Einchecken war unkompliziert und ich bezog mein Zimmer, duschte und hatte ein fantastisches Abendbrot. Viel mehr gibt es glaube ich nicht vom Anreisetag zu erzählen.
Donnerstag passierte bis zum Mittag nicht besonders viel: Ausschlafen, frühstücken, „chillen“, ein Ründchen spazieren und vor allem warten. Damit war es um exakt 13:06 Uhr vorbei. Eine SMS von Mario (Centurion Service Team): „Servus Lennard, wir sind an der Festhalle in Fügen. Dein Centurion Backfire Team wartet auf dich! Bis später…“ Die Action ging los. Wie ein Irrer packte ich ein paar Sachen zusammen und fuhr mit der Zillertal Bahn nach Fügen. Es war so weit, da stand es also vor mir, ein brandneues Centurion Backfire 2016, mein brandneues Backfire. Zumindest für die nächsten drei Renntage.

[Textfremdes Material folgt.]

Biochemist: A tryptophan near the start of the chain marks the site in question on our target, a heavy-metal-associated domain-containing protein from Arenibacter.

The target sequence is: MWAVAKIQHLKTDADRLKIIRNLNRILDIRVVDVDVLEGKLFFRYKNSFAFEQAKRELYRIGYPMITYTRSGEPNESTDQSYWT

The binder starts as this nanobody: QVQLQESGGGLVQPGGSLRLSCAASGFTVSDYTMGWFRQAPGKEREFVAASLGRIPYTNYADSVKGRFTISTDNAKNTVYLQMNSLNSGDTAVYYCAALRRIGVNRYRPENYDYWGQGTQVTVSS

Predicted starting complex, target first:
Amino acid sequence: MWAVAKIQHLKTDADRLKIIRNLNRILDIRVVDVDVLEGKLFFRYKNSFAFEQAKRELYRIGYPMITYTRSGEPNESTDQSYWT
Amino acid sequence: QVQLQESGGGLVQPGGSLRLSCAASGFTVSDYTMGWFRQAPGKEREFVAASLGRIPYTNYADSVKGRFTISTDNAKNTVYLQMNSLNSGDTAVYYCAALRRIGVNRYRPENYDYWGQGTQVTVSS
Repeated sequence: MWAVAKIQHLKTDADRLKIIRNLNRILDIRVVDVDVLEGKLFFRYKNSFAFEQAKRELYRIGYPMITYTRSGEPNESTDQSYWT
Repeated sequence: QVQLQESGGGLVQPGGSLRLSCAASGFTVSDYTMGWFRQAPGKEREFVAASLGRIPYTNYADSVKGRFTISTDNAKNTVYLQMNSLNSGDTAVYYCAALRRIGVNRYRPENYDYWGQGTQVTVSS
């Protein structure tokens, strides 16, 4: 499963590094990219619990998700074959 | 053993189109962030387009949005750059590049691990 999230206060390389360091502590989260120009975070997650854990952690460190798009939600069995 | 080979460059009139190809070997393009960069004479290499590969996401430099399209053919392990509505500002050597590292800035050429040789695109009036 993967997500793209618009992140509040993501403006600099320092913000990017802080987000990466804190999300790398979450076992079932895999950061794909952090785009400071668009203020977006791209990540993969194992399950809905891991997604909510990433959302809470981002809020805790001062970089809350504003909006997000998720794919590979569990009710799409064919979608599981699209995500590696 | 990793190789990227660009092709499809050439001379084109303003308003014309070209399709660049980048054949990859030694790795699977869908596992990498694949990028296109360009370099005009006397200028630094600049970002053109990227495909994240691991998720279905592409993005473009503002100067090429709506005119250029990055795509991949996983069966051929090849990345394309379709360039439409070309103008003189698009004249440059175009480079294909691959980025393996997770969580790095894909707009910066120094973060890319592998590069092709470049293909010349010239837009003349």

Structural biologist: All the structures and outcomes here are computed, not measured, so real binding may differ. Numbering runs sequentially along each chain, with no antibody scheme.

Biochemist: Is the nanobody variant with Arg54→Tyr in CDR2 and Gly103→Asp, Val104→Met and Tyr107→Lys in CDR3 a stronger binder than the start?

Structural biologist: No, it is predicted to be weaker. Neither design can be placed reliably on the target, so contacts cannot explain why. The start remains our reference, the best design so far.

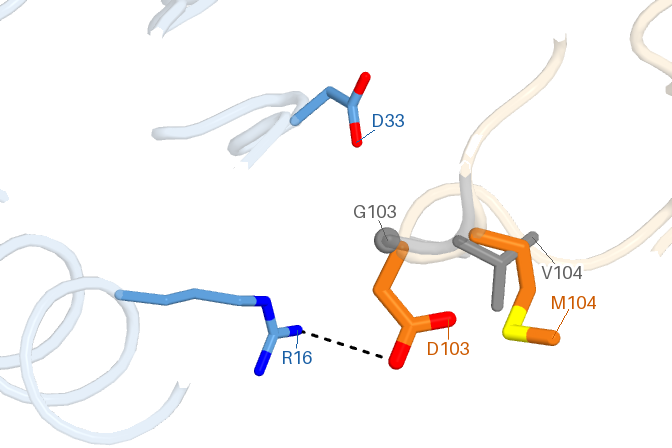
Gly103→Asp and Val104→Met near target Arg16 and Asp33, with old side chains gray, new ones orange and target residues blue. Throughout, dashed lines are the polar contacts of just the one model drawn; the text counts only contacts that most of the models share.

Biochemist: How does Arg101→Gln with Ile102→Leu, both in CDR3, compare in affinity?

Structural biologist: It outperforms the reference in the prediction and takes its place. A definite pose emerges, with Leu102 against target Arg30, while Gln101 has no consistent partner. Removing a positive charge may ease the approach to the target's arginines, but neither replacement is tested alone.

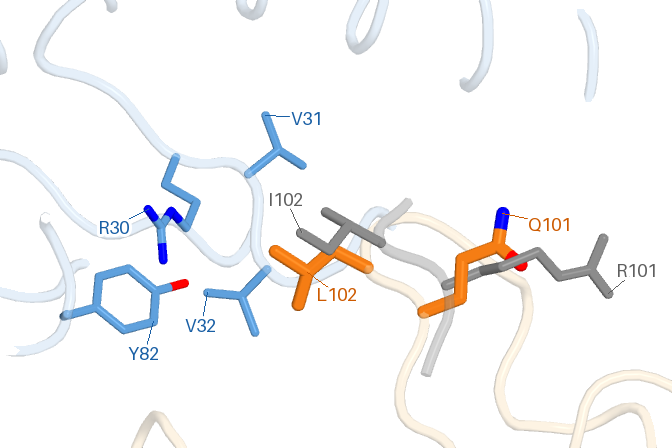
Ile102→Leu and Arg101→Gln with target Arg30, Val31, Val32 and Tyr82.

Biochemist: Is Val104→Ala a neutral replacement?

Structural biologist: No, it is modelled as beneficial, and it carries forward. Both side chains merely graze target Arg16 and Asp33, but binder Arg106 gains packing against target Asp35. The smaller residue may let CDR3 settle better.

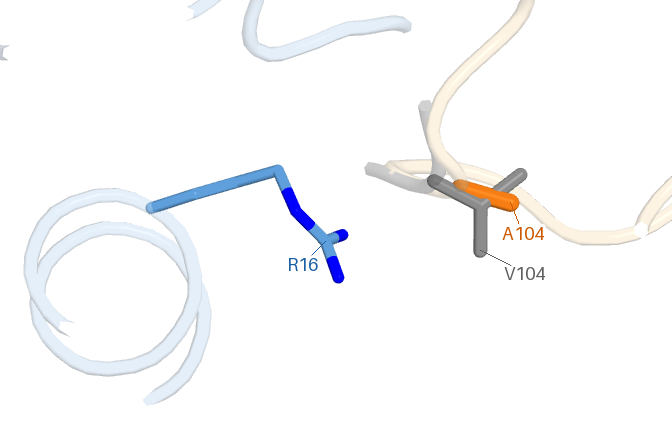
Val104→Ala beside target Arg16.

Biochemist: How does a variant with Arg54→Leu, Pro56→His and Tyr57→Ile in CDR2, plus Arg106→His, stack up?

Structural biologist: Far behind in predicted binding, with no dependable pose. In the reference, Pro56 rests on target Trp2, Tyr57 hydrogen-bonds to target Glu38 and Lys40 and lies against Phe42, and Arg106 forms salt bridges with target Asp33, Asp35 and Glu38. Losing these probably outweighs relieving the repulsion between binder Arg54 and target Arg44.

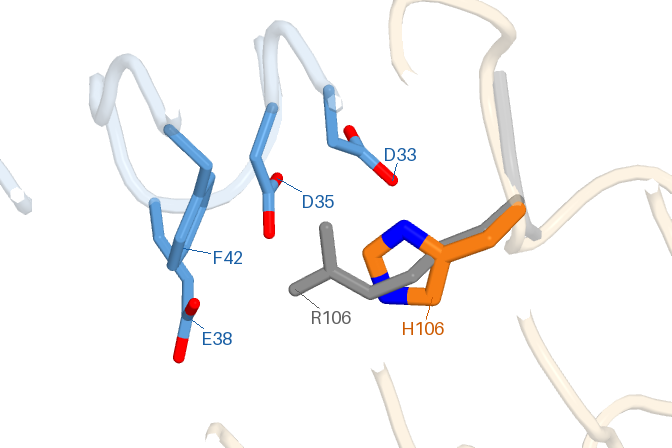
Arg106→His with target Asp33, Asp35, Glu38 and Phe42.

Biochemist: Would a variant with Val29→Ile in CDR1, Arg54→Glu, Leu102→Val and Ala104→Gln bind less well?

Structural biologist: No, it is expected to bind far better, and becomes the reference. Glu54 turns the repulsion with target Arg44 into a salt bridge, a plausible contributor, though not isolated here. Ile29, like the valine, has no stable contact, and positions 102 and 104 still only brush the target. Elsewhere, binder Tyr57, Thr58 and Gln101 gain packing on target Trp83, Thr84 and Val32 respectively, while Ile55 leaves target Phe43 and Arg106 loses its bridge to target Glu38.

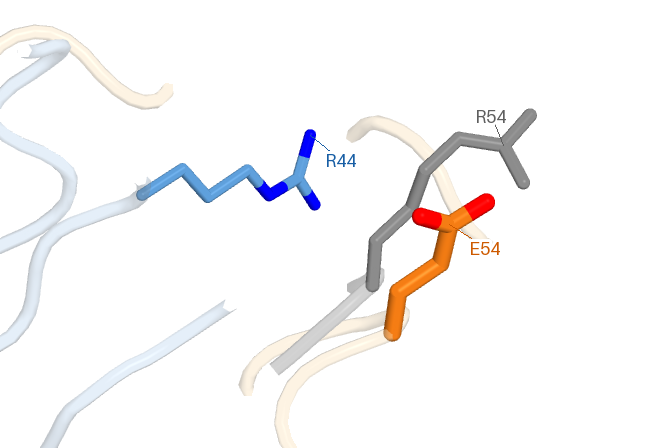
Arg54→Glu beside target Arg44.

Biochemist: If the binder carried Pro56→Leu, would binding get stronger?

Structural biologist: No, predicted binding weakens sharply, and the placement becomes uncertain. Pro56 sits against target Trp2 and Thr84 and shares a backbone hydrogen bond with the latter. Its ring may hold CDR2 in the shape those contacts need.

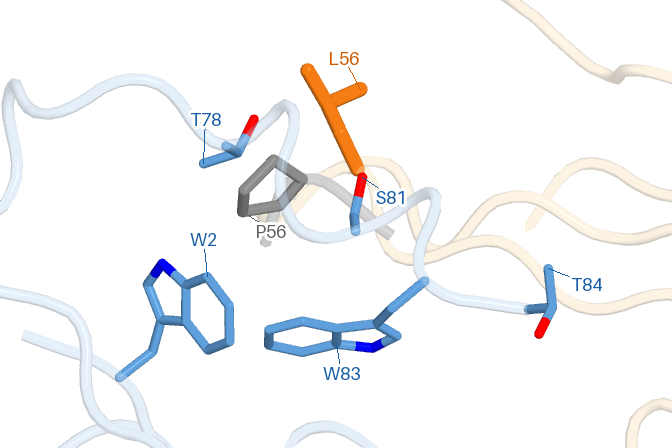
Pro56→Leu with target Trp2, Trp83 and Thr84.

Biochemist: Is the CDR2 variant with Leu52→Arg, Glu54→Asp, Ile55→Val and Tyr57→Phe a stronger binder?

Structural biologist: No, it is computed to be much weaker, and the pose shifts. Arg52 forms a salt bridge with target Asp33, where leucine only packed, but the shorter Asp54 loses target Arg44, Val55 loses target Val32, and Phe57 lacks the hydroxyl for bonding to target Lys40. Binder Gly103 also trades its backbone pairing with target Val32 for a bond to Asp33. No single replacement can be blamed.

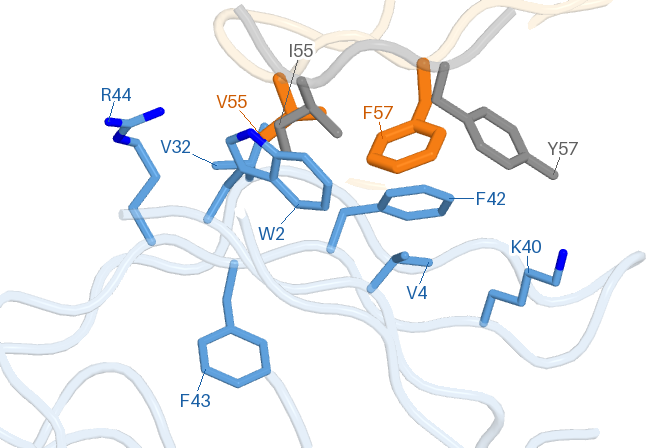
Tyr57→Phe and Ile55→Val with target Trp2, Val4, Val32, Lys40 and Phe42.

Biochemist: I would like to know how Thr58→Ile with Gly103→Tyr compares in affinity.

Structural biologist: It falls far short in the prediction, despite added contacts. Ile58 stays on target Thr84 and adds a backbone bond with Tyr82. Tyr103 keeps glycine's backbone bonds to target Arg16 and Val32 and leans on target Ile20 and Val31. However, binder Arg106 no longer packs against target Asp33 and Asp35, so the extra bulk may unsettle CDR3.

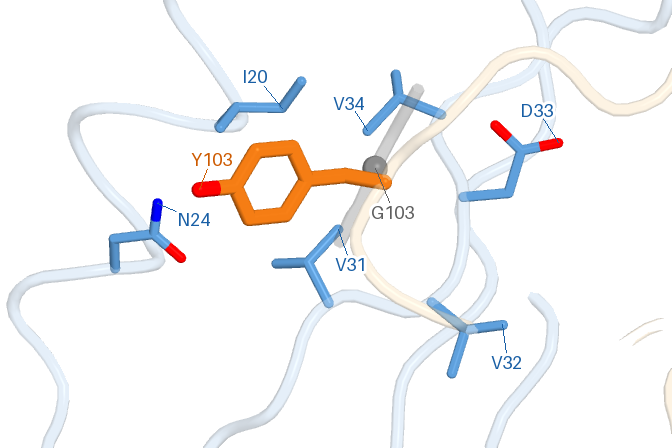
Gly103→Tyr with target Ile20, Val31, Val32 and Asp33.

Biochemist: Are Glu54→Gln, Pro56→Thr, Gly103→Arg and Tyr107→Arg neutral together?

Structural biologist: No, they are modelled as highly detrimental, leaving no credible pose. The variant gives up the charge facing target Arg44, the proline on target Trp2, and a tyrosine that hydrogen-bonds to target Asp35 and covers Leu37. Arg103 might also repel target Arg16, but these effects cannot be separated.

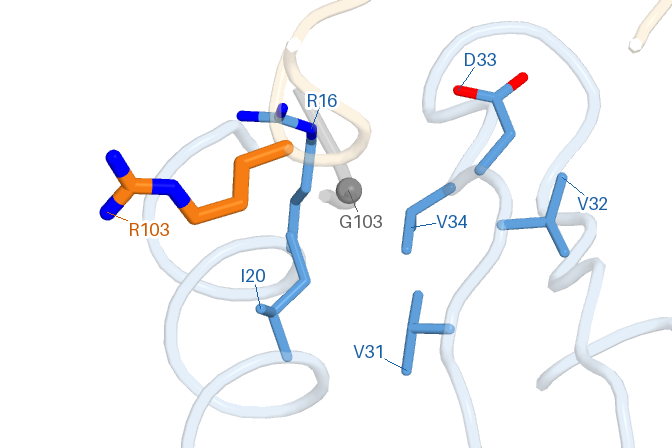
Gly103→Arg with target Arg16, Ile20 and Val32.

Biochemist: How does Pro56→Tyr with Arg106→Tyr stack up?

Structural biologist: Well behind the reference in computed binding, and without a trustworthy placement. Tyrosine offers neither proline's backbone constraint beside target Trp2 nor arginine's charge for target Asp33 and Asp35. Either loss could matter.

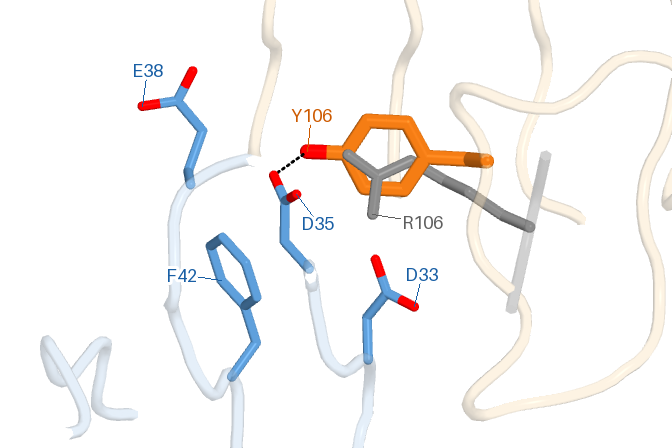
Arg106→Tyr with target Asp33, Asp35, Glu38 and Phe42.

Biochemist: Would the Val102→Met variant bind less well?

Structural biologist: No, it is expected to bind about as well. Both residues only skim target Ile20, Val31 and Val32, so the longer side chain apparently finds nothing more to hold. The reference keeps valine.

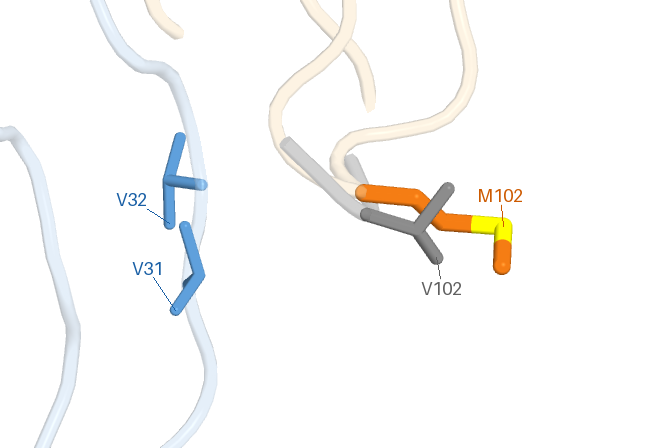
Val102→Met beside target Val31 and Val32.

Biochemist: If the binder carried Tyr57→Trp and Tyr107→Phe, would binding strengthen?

– Eine gute Gelegenheit mich bei allen zu entschuldigen, die ich an diesem Tag ein bisschen übergangen habe. Jeder der die Gelegenheit bekommt mal dieses Rad fahren zu dürfen wird mich verstehen. –
8,8kg Racehardtail standen da nun vor mir. Helm auf, Schuhe an, Sattelhöhe einstellen und ab aufs Rad. Nicht losfahren, losrasen. Schnell wurde mir klar, dass dieses Rad nur die Zustände 0 und 1 kennt. Entweder Vollgas oder daneben stehen und wieder auf Eins schalten zu wollen.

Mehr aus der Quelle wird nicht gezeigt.